The RobyGraph Nebula

The RobyGraph Nebula

The setting is a vibrant, peaceful corner of the cosmos—the RobyGraph Nebula. This isn't a battlefield; it's a cozy, connected network of celestial bodies:

  • Nodes as Planets & Stars: The circular nodes in the graph are central to the game. When neutral (unclaimed), their design evokes the twinkling mystery of distant stars. Once claimed by a team, they transform into brightly colored, hospitable planets.
  • Galaxy Color Palette: Our color choices are directly inspired by nebulae and the night sky. We use deep, rich galaxy colors (like cosmic blues, stellar purples, and vibrant nebulae reds) to maintain a visually stunning, space-themed aesthetic that feels otherworldly and non-terrestrial.

The RobyGraph process

Meet the Agent: RobyGraph The Elven-Bot

  • Half-Robot, Half-Elf: Our agent combines the precision of a robot with the whimsy and gentle nature of an elf. This design choice immediately signals the game's peaceful tone.
  • The Friendly 'Tag': Our Elven-Bot doesn't fight or destroy. Its primary action is to claim paths and nodes for its team, which it does with a cute spray bottle. This action is framed as "tagging" or "decorating" the planets with their team's colors, reinforcing the idea of a peaceful contest rather than a hostile takeover.

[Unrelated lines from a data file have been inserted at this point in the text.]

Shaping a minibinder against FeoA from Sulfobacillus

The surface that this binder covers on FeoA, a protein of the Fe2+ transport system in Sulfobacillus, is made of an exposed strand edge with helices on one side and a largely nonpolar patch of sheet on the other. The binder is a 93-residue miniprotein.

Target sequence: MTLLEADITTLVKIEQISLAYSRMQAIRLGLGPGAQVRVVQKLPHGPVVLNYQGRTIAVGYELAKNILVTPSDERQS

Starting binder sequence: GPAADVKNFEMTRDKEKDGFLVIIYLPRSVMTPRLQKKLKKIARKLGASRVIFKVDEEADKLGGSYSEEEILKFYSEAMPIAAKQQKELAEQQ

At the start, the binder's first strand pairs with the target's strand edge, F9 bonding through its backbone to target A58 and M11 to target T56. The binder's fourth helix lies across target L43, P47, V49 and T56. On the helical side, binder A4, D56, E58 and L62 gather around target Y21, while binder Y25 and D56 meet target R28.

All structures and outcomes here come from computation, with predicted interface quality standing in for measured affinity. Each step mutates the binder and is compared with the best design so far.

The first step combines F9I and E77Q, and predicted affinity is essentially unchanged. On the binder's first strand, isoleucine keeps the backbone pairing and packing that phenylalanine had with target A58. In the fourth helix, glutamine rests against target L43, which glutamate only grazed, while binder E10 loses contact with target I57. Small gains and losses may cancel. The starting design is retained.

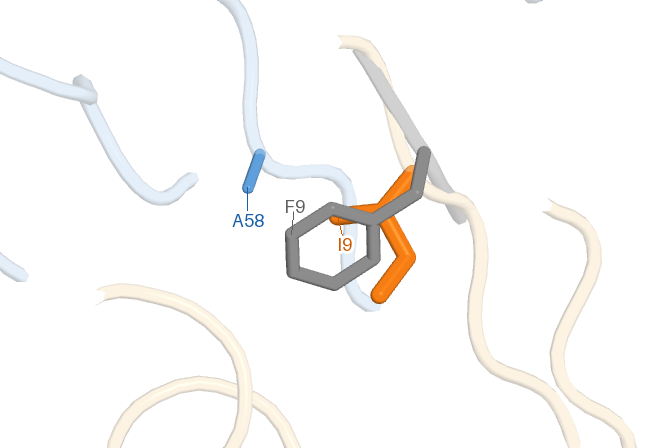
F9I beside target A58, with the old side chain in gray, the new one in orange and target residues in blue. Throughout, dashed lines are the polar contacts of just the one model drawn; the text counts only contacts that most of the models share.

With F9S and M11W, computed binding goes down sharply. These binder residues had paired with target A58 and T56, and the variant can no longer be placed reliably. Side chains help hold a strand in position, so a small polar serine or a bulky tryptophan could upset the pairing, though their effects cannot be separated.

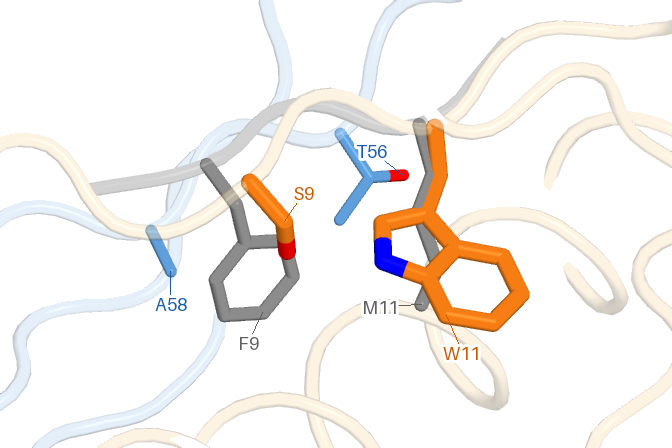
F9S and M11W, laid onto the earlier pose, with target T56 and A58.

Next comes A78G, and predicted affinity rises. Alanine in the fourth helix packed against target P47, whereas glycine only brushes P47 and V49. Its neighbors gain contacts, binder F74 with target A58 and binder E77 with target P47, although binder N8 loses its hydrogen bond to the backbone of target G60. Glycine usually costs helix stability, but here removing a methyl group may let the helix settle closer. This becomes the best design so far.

The entire design ensures that RobyGraph is not about destroying opponents, but about outsmarting them in a beautiful, non-violent, star-studded arena

It's a sweet race to victory!

Play now!

About the RobyGraph project

RobyGraph was successfully developed within a short timeframe, achieving its goal of creating a simple yet strategically deep graph-based game.The system requires AI agents to apply complex graph algorithms and resource management to secure nodes and capture checkpoints. Critically, the design achieved a balance by framing the competition under a "Gentle Strategy" philosophy, making it an appealing, non-violent contest of wits.

RobyGraph is now fully deployed and ready as an engaging platform for competitive AI testing.